Another problem with job re-training is that people often are on their own to choose a new career. But without guidance and counselling, which cost money, they often choose the wrong career. And, unfortunately, they don't know they are in the wrong career until after the training is done (and the grants and loans used up and coming due). I know many people who got all the way to the end of a degree only to discover either they actually didn't like the work you get from it, or there was no work available in that field, or they couldn't pass the certification test for one reason or another. Re-training without guidance is not a solution to poverty. It's just more debt and more time wasted on welfare as you have to start over. Again. It's incredibly discouraging, expensive, and difficult to have to face retraining and failing over and over. Especially if the reason you are failing is actually untreated ADD or depression or ASD.
Besides re-training, other things that require money often stop people from getting jobs and also need to be honestly addressed somehow. You can't get a job if you don't have the money to print a decent resume. You can't get a job if you don't have clothes that you can interview in. You can't get a job if you can't afford transportation to and parking fees for an interview. You can't get a job if you can't afford to get a government-issued ID--Driver's Licenses aren't free, and neither are birth certificates or passports! You can't get a job if you can't access the internet to do job searches--and even some public libraries charge a fee unless you have a card, and you can't get a card without an ID, which costs money. You can't start a business without money. You can't get a college or trade school degree without money. You can't even do a pizza delivery job or newspaper route unless you can afford a car, gas, maintenance, and insurance. You can't get a job if your teeth look horrible because you couldn't access dental care. You can't get a job if you can't see well enough but can't afford new glasses, or if your old glasses are taped together. You can't get a job if your only pair of shoes is ugly, you can't afford makeup, or your hair cut is horrible. You see the problem? And when you have money, you don't think that the 25 cents it costs to print a resume at the library is prohibitive, but there have been times when I didn't even have 3 cents to spare. I am not joking or exaggerating. Any single cent you have to spend in order to get a job can prevent a person from getting out of poverty. And solutions to poverty have to take this into account.

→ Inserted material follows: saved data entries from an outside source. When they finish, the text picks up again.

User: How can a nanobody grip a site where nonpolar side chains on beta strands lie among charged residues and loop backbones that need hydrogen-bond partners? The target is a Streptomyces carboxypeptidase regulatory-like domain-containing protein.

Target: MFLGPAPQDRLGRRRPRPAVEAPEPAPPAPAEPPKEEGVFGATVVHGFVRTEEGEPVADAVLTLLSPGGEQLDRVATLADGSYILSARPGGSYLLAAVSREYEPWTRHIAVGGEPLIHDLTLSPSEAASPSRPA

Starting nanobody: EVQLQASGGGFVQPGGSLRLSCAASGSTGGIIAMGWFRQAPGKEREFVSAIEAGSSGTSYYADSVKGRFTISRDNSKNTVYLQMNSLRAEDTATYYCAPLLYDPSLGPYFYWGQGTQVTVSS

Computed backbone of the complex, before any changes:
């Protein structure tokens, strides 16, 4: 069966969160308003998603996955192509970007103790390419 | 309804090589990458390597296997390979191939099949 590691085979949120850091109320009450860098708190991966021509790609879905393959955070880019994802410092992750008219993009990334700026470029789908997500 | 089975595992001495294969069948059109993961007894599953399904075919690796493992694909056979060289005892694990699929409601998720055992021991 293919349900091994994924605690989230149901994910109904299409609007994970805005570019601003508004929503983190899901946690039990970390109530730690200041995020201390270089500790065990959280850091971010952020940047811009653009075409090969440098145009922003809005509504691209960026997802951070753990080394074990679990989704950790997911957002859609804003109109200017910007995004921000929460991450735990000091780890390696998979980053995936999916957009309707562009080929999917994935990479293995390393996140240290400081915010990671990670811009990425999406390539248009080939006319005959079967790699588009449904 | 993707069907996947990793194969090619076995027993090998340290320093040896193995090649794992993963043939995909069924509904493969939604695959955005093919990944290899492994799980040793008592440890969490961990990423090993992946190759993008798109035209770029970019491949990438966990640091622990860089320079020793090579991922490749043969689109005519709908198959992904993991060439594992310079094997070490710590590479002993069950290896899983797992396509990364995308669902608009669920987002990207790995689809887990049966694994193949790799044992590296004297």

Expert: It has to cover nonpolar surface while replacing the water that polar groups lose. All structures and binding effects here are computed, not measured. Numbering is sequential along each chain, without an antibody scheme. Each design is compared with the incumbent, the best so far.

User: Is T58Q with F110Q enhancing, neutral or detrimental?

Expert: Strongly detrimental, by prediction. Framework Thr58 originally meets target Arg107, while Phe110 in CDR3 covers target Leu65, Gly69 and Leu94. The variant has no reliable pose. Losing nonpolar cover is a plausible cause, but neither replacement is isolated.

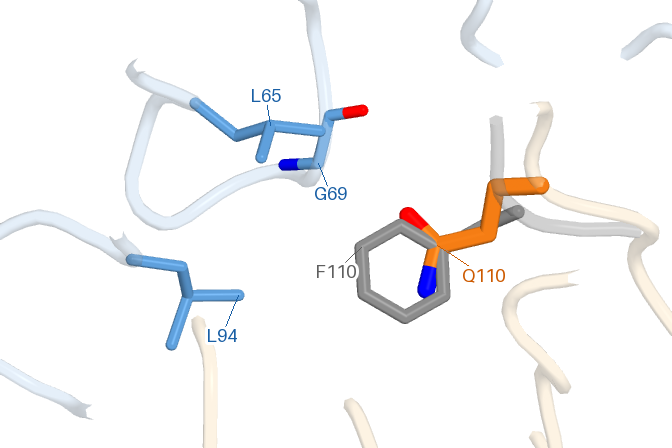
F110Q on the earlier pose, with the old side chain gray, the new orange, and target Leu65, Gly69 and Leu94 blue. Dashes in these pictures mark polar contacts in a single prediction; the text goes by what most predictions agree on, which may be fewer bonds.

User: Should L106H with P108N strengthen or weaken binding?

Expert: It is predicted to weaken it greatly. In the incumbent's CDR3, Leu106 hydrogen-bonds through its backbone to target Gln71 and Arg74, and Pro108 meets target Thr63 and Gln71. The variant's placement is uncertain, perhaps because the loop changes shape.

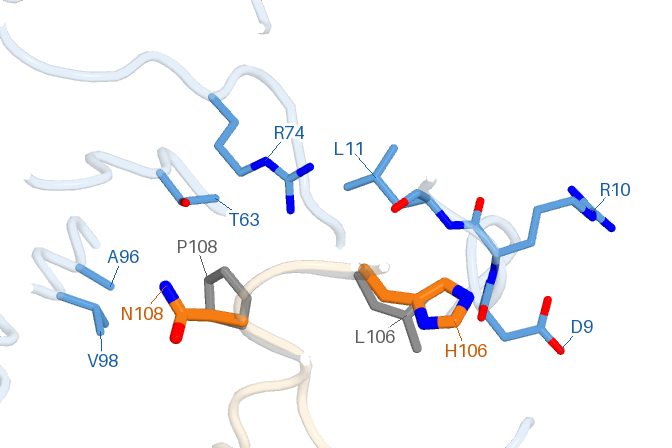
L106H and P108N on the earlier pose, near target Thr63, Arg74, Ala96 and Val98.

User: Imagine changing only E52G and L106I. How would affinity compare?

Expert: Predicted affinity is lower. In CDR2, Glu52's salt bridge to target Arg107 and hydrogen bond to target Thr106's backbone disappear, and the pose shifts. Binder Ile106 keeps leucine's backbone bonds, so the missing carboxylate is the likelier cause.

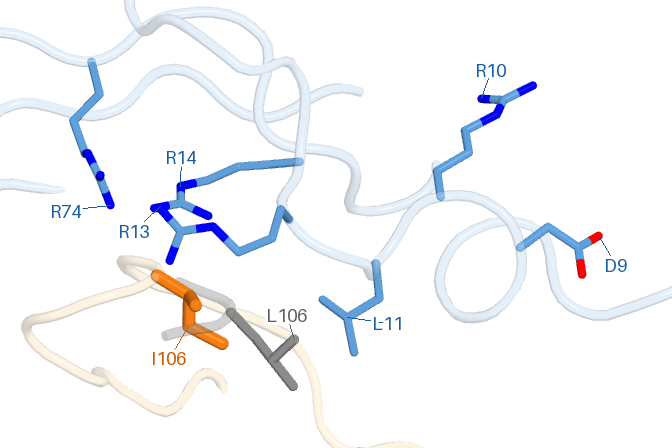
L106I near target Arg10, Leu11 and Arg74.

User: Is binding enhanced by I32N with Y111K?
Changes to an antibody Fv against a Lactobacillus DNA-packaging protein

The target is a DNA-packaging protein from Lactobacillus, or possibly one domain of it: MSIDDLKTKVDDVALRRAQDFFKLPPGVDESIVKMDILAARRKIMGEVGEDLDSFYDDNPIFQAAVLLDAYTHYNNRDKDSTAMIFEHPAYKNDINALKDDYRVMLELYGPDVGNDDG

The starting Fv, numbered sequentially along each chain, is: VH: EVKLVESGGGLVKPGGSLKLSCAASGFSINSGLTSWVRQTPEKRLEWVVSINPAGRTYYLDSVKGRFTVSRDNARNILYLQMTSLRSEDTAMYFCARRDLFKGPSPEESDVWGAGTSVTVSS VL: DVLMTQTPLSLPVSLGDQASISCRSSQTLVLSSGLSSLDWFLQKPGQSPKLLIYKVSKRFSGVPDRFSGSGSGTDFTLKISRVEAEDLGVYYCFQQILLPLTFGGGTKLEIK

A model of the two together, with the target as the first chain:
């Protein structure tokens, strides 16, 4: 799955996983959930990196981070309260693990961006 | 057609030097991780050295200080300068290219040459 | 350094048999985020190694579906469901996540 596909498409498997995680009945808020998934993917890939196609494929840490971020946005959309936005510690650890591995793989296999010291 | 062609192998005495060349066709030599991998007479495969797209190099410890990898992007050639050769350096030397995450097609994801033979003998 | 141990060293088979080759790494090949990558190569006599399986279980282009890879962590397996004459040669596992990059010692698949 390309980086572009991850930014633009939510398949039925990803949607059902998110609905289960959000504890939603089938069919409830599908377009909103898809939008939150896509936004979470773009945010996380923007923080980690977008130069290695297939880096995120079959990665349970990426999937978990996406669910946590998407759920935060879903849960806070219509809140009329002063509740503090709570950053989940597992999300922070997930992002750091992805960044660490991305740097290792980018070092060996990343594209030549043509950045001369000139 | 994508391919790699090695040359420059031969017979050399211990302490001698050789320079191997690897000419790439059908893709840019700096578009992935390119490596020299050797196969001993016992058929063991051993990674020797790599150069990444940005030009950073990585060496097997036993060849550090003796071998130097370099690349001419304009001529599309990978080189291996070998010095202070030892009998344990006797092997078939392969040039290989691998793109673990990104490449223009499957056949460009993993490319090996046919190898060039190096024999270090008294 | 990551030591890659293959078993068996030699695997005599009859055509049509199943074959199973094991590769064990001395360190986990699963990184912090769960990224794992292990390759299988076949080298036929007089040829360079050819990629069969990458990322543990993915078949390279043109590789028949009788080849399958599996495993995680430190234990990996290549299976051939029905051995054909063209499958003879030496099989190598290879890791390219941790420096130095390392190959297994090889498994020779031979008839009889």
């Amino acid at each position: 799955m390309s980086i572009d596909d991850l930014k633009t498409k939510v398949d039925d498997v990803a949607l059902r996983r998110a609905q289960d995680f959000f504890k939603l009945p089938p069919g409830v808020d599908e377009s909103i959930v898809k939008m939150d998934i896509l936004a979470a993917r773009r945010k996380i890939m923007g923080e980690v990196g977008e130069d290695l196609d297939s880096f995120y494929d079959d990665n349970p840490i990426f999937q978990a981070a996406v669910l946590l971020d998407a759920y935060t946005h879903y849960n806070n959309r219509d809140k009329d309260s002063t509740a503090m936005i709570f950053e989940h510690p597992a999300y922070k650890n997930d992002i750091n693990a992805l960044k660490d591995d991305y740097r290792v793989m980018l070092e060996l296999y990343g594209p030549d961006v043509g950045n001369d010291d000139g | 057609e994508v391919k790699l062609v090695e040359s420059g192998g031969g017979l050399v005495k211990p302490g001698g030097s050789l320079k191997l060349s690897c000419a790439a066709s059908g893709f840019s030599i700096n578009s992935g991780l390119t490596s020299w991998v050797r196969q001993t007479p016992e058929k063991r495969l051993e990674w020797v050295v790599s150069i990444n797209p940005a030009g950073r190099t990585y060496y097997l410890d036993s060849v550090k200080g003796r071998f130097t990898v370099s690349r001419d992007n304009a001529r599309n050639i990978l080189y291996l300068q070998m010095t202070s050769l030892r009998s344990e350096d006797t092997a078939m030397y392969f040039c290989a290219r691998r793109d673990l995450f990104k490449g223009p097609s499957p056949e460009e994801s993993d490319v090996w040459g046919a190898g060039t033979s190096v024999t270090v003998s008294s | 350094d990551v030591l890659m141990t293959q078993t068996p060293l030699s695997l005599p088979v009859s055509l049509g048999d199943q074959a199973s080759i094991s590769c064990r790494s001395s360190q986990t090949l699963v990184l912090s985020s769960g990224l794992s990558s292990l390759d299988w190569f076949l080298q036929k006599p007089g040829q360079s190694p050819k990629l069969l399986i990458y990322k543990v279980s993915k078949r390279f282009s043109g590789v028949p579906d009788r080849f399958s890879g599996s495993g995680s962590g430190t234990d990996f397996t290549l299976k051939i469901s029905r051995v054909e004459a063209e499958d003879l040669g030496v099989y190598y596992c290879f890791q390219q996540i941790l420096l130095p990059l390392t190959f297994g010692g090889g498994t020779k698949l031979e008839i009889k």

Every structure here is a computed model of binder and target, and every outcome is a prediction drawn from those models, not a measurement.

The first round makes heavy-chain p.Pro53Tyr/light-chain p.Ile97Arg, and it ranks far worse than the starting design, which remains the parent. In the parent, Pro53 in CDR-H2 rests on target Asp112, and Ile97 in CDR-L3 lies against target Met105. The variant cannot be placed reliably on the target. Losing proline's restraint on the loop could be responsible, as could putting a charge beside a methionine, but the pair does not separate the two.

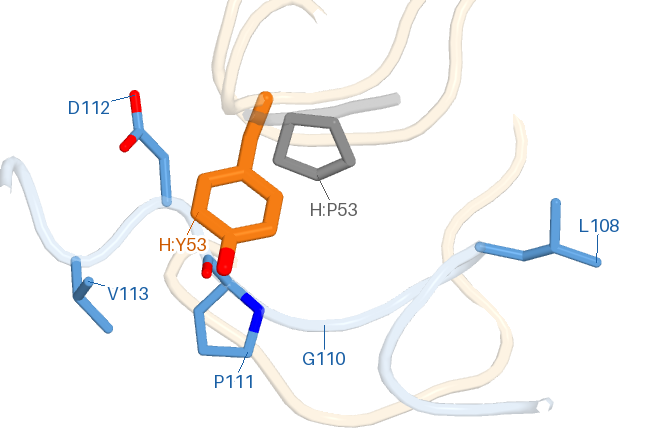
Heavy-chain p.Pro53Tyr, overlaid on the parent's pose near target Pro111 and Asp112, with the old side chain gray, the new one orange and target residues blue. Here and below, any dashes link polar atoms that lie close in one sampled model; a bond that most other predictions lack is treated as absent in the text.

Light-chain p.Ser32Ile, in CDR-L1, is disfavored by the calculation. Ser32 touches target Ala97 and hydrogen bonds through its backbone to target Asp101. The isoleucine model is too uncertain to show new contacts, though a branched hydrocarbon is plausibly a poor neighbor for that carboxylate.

So I guess what I'm saying is the discussion is oversimplifying the problems and taking them without any understanding of what poverty actually is, or even what the proposed solutions even mean. It's all caught up in "how dare you take my money" without any understanding that it costs more to leave people in poverty than to take honest, effective steps to get them out! (And "just get a job" doesn't work for that. It is not effective, and often not particularly honest, either.)
And until we include the realities of the problems and the solutions in the discussion, we're just being mean to the poor in order to pat ourselves on the back and absolve ourselves of any responsibility in the matter.
Coming back to Job, chapter 26, where Job is again answering his friends, "How hast thou helped him that is without power? How savest thou the arm that hath no strength? How hast thou counselled him that hath no wisdom? and how hast thou plentifully declared the thing as it is? To whom hast thou uttered words? and whose spirit came from thee?"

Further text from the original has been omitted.